程澄说出那句感叹的时候,在桌子下还被颜瑶给踢了一脚。

闫怀峥只是安静,在回家的路上一路开到车库,停车后没有熄火,看着自己车上挂在车头行车记录仪后方的挂饰,沉默地坐了许久。

许多时候,闫怀峥那模糊梦境里的一切,都仿佛是反过来的一样,疼痛加诸在了他的身上,他疼得无法呼吸,疼得心口闷痛,疼到一身冷汗突然坐起身惊醒过来,脸颊,大脑缺氧,身体因为梦魇闷窒而痛苦。

好像自己打在吴航身上的痛全都在还了回来,加倍难受。

只是今天突然惊醒的时候,办公室内不止自己一个人,闫怀峥微微皱了下眉头,看清了站在自己面前的江述宁,才稍稍缓和了一下表情,从沙发上坐了起来。

“闫老师?”

看到对方神情不是很好,江述宁有些担心自己进来得并不是时候,小心翼翼地试探叫了一句。

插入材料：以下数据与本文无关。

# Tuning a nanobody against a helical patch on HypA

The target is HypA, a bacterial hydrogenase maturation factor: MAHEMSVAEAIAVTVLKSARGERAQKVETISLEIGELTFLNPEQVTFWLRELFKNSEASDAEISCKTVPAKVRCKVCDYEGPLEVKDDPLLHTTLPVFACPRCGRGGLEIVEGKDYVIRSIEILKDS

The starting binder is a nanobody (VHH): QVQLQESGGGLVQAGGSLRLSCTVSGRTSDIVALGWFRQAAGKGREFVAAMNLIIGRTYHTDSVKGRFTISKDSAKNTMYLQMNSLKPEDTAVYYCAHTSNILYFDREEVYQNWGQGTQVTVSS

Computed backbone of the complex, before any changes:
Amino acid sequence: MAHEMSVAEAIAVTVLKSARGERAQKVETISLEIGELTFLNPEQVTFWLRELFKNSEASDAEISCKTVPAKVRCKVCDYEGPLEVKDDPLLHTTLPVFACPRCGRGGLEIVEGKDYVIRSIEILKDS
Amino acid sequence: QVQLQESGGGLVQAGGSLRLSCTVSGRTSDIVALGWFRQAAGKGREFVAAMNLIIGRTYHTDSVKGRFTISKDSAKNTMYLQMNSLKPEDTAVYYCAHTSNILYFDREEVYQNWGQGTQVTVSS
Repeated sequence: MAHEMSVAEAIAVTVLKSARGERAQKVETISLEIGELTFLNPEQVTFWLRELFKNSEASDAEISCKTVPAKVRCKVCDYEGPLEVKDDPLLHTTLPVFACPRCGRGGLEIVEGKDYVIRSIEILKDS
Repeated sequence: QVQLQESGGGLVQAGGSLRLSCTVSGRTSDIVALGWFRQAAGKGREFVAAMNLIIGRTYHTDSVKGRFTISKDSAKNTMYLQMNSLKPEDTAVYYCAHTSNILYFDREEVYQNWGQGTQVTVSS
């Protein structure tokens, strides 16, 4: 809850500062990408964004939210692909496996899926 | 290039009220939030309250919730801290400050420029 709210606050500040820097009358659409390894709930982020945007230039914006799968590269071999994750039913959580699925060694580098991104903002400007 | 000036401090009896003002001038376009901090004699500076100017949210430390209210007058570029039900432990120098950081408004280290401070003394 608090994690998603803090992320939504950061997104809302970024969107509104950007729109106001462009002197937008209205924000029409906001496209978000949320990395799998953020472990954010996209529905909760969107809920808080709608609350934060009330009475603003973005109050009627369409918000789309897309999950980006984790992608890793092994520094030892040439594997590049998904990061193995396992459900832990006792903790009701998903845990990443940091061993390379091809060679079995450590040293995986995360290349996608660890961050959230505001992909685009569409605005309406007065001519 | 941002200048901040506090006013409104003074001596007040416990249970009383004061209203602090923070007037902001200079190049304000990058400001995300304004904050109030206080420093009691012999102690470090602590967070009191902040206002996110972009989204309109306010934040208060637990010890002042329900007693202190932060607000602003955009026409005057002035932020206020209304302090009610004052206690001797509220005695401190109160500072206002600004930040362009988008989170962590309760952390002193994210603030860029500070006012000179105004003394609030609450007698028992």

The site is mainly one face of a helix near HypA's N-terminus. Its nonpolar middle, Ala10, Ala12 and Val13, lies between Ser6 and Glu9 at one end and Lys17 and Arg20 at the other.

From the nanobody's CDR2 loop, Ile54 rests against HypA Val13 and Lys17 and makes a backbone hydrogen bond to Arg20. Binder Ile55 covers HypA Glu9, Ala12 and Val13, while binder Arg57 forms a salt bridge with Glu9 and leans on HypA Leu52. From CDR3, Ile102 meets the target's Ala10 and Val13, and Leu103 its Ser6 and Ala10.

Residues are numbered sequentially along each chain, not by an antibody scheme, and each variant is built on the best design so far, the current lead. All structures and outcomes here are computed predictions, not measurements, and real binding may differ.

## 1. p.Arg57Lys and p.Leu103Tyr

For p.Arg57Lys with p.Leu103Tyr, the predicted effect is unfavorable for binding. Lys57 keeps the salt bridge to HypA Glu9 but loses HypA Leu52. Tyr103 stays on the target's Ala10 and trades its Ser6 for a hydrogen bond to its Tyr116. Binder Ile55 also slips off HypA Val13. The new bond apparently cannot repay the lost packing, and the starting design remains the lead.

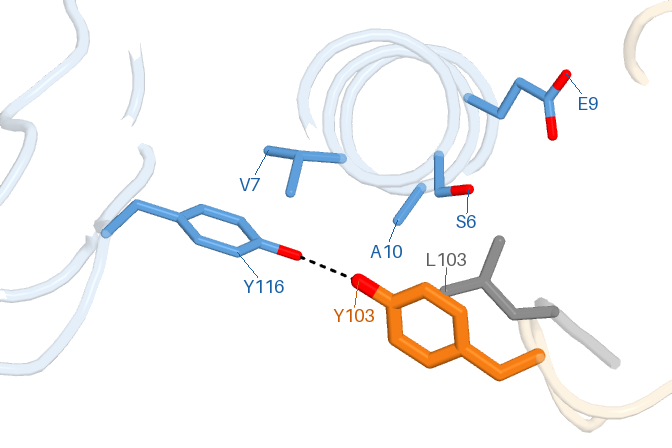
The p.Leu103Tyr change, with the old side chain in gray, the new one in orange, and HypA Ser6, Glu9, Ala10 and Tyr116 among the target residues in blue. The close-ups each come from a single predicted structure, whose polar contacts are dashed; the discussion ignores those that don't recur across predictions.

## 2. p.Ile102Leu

毕竟是自己让江述宁下班后晚间过来的,需要讨论一下准备投出的论文修改,闫怀峥点了下头,说了一句“抱歉”,然后把外套拿开,站起身走到办公桌边端起杯子喝了口水。

有些意外,是温热的。

“啊,我刚才本来看您在补觉,打算还是等会儿再过来,所以就”

饮水机里倒了热水,自己就能知道他来过,也没有打扰。闫怀峥捏了捏眉间,自己睡得也的确太熟了,水声都没听到。

两个人中间有几分淡淡的尴尬,江述宁的表情显得格外谨慎,微微低下视线,没有跟闫怀峥对视。